沈枝意看着阮熹汀带着几分疑惑的眼神,她轻摇头说道:“侯爷很好,所以会有更好的人去配他,但不会是臣女。”
江怀策是很好,不过这一辈子,沈枝意不想再靠近他,她从前向来是一个不撞南墙不回头的人,总是以为只要自己努力,只要自己去做,就一定会得到回报。

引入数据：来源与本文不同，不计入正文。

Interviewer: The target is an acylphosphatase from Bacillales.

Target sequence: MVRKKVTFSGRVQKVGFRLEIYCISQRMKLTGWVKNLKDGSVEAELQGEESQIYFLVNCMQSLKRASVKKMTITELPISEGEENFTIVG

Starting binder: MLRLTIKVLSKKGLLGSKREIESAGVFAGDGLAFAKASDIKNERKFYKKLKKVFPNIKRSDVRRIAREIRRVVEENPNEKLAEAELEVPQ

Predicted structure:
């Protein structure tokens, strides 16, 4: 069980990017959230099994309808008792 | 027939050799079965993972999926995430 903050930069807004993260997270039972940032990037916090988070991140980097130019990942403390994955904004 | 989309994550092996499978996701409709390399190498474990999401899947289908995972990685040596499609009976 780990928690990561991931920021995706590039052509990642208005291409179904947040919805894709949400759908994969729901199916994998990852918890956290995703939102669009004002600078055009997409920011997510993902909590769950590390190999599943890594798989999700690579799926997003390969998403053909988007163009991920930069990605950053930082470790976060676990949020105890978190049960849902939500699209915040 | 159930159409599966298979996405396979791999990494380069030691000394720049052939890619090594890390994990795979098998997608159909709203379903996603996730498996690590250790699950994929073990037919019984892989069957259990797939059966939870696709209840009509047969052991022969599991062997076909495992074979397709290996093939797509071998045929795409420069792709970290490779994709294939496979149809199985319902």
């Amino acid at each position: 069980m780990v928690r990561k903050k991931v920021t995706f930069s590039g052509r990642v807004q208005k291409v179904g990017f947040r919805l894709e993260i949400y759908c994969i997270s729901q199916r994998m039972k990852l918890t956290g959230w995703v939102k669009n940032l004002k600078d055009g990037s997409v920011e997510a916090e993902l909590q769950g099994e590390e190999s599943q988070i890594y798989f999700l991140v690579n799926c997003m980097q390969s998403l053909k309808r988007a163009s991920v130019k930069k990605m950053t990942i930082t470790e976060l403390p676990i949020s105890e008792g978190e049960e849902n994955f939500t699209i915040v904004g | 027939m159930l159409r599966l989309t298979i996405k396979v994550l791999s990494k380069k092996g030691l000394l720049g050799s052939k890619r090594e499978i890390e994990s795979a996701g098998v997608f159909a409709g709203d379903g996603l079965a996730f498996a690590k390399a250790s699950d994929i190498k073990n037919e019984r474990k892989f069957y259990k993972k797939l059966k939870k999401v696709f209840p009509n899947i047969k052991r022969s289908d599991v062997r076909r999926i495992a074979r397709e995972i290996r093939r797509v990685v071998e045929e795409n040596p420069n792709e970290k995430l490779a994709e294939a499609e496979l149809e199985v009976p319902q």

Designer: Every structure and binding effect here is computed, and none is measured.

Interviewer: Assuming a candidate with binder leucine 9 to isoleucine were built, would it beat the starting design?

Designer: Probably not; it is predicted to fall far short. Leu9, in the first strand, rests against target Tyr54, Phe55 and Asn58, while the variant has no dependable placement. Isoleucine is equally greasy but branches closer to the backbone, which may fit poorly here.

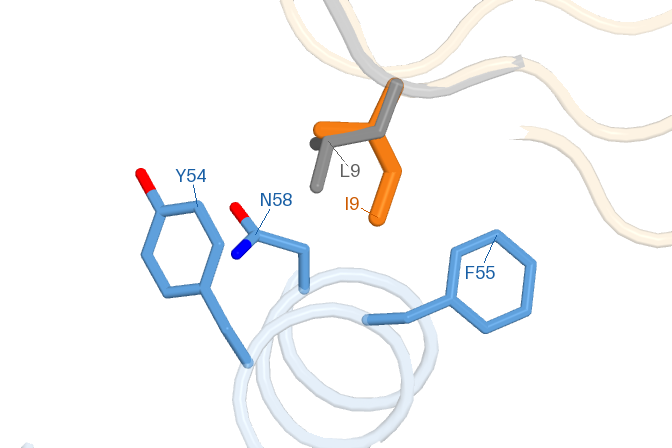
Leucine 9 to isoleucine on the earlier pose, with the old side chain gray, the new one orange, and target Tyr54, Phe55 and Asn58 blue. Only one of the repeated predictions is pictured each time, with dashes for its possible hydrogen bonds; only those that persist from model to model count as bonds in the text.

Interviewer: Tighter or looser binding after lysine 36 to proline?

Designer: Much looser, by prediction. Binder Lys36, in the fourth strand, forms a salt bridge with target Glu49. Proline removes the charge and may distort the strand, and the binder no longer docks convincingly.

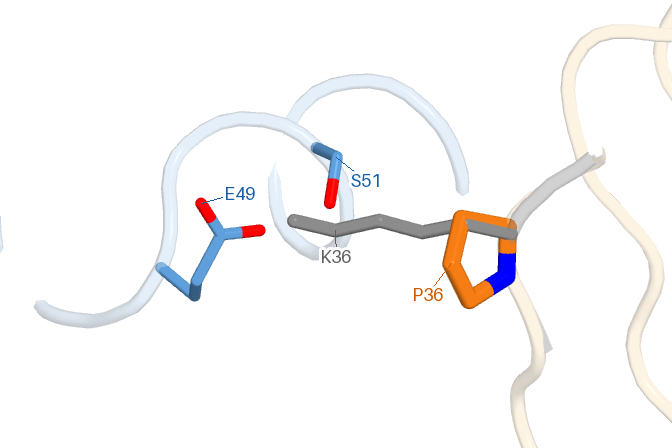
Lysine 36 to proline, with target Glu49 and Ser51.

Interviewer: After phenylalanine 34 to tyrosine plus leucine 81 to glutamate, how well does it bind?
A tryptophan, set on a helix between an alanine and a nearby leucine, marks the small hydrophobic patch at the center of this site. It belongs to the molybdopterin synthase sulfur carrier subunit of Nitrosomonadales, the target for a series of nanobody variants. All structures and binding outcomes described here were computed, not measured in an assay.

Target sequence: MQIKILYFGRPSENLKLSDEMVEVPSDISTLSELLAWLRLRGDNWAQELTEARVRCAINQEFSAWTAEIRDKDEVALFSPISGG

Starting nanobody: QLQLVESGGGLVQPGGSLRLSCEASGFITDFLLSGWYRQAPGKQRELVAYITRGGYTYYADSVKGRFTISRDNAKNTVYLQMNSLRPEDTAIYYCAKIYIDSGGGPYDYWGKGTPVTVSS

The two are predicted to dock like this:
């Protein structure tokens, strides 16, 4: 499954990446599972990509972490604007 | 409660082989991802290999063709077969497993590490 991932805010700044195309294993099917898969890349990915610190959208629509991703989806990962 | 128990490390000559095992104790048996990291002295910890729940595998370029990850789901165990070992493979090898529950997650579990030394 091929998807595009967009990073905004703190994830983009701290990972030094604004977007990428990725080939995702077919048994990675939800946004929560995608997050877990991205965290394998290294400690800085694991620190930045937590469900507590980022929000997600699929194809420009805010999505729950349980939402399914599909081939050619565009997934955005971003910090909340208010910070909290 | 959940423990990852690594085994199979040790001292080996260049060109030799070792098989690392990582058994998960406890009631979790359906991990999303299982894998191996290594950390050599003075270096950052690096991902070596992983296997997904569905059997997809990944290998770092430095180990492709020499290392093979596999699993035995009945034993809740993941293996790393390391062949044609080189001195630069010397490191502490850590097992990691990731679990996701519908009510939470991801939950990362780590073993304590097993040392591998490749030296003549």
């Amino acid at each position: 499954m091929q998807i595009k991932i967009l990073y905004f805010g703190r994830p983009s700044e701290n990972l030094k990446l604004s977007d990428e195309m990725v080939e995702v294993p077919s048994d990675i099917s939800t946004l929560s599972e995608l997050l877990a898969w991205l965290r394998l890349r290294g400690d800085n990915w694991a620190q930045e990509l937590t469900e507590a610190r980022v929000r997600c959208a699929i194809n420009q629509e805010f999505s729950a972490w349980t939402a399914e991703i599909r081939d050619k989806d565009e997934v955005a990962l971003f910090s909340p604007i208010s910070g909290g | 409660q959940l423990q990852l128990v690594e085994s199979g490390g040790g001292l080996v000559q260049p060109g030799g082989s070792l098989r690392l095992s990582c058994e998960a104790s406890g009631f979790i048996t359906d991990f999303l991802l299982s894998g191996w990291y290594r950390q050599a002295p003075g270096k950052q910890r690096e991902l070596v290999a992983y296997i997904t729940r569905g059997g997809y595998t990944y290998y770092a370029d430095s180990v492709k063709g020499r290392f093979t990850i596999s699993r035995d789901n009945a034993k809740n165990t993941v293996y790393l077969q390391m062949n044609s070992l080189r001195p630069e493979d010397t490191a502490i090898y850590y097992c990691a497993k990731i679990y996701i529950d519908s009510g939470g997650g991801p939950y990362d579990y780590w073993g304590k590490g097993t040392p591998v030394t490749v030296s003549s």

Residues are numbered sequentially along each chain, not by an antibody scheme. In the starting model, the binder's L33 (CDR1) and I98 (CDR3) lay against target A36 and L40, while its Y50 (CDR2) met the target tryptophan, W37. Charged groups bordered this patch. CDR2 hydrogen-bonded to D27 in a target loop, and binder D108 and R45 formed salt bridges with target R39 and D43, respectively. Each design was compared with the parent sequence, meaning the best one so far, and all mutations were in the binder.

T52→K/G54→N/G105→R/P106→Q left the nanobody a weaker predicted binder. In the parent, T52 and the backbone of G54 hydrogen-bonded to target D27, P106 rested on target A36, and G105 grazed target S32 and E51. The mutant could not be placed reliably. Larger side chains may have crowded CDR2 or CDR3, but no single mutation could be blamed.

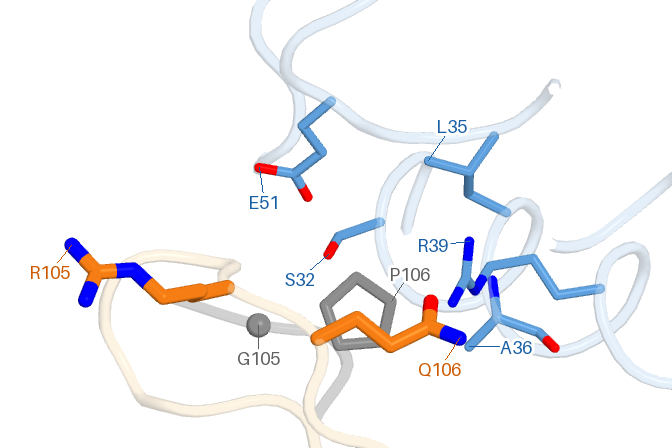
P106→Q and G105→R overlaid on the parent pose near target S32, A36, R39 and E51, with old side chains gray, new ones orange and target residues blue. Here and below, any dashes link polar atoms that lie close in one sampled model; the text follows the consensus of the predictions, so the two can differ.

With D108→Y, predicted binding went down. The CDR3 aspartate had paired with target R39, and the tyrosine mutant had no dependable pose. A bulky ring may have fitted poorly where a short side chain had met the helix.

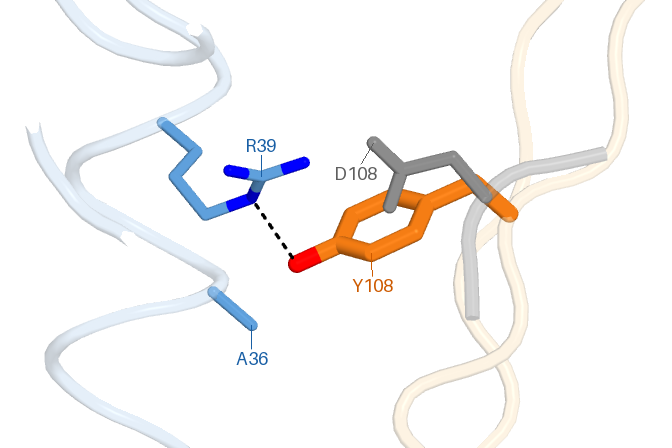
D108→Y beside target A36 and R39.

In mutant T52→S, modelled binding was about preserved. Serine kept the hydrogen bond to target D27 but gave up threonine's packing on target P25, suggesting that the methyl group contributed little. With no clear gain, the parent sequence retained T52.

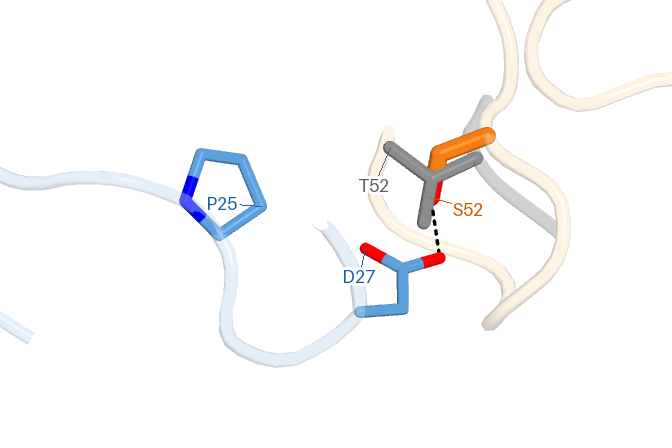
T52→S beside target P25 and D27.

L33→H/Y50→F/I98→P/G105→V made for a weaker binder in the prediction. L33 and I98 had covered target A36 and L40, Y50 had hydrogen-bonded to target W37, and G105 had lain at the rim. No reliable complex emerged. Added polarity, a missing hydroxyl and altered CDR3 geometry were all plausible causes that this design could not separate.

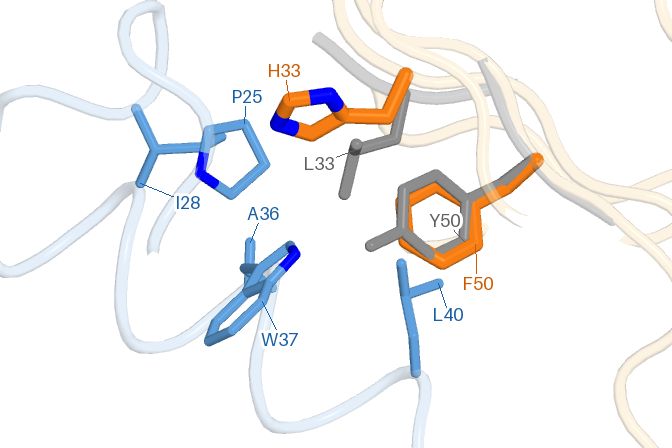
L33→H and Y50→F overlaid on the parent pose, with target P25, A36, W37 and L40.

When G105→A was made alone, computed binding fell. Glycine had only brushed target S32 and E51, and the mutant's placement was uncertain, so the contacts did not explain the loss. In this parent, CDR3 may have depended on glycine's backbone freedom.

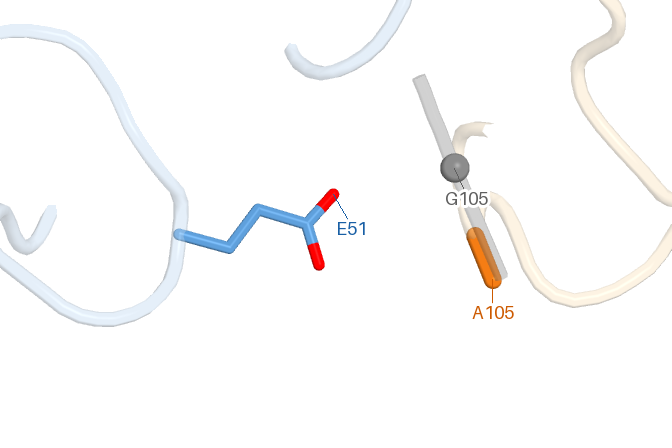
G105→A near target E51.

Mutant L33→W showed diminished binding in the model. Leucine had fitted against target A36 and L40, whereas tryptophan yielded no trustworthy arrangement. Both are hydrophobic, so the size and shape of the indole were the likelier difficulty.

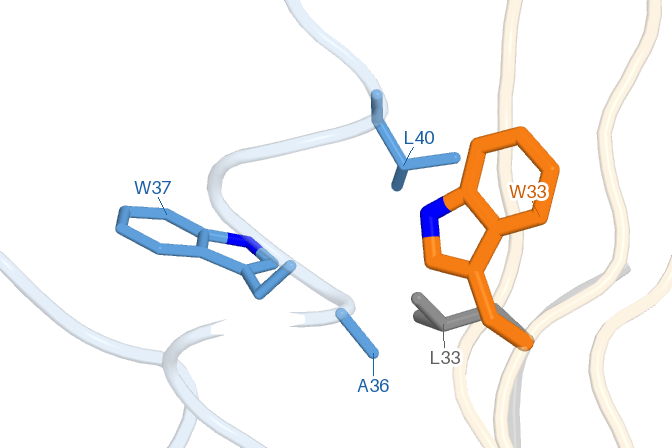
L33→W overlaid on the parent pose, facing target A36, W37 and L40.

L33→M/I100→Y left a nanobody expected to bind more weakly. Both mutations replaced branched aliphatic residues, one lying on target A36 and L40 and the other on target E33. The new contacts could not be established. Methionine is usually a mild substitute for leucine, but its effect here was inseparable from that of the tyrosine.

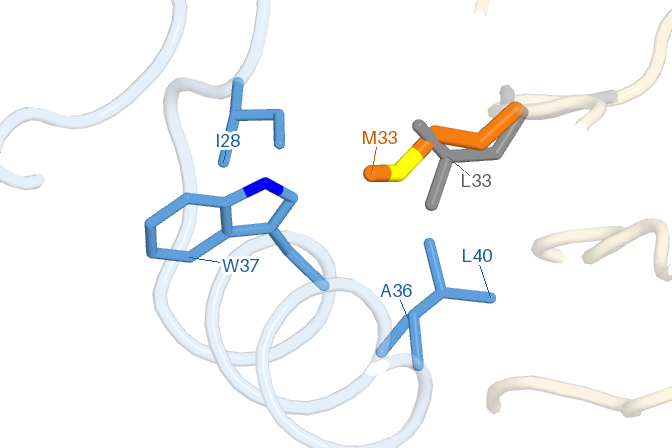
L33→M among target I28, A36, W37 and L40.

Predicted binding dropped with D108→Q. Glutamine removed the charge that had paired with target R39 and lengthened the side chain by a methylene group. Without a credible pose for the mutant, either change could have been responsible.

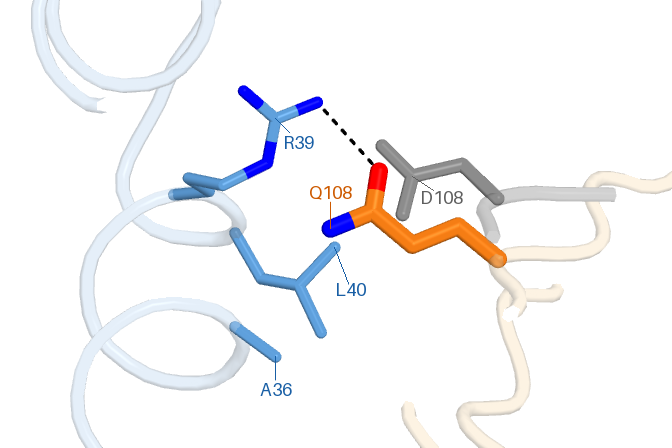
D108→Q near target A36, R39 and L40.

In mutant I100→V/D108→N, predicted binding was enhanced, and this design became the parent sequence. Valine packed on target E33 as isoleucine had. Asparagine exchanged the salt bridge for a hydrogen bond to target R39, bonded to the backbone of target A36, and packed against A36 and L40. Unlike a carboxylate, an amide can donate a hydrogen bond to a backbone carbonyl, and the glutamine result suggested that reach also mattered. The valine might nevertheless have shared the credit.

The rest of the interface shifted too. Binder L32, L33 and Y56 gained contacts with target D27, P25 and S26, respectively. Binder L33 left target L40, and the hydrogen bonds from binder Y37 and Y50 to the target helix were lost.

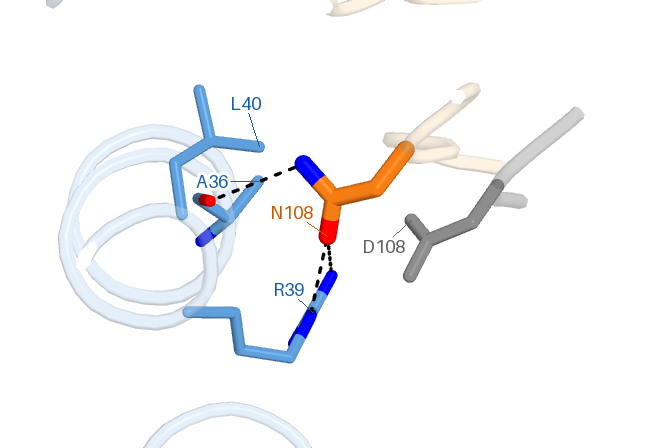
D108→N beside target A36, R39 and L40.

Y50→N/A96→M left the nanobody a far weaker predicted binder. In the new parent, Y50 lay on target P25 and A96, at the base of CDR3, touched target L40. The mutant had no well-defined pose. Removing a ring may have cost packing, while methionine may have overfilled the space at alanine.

可是前世她什么都做了,她捂不热他的心,她也不想去捂了。
“本宫知道了,你的话,本宫会转告的。”
阮熹汀没有再多说,她让沈枝意回去,自己则是去永宁殿找齐承泽,她到的时候便看到齐承泽神色有一瞬慌张,随后恢复平静。
“子玉?信给她了?”
听到齐承泽的问话,阮熹汀走过去,将手中的两封信放到桌子上:“沈四小姐说她不会收明淮的任何一件东西。”
那两封信上连个折痕和拆封的痕迹都没有,一看就知道,这沈枝意根本就没拆开过,齐承泽无奈叹口气:“罢了,等明淮回来再说吧。”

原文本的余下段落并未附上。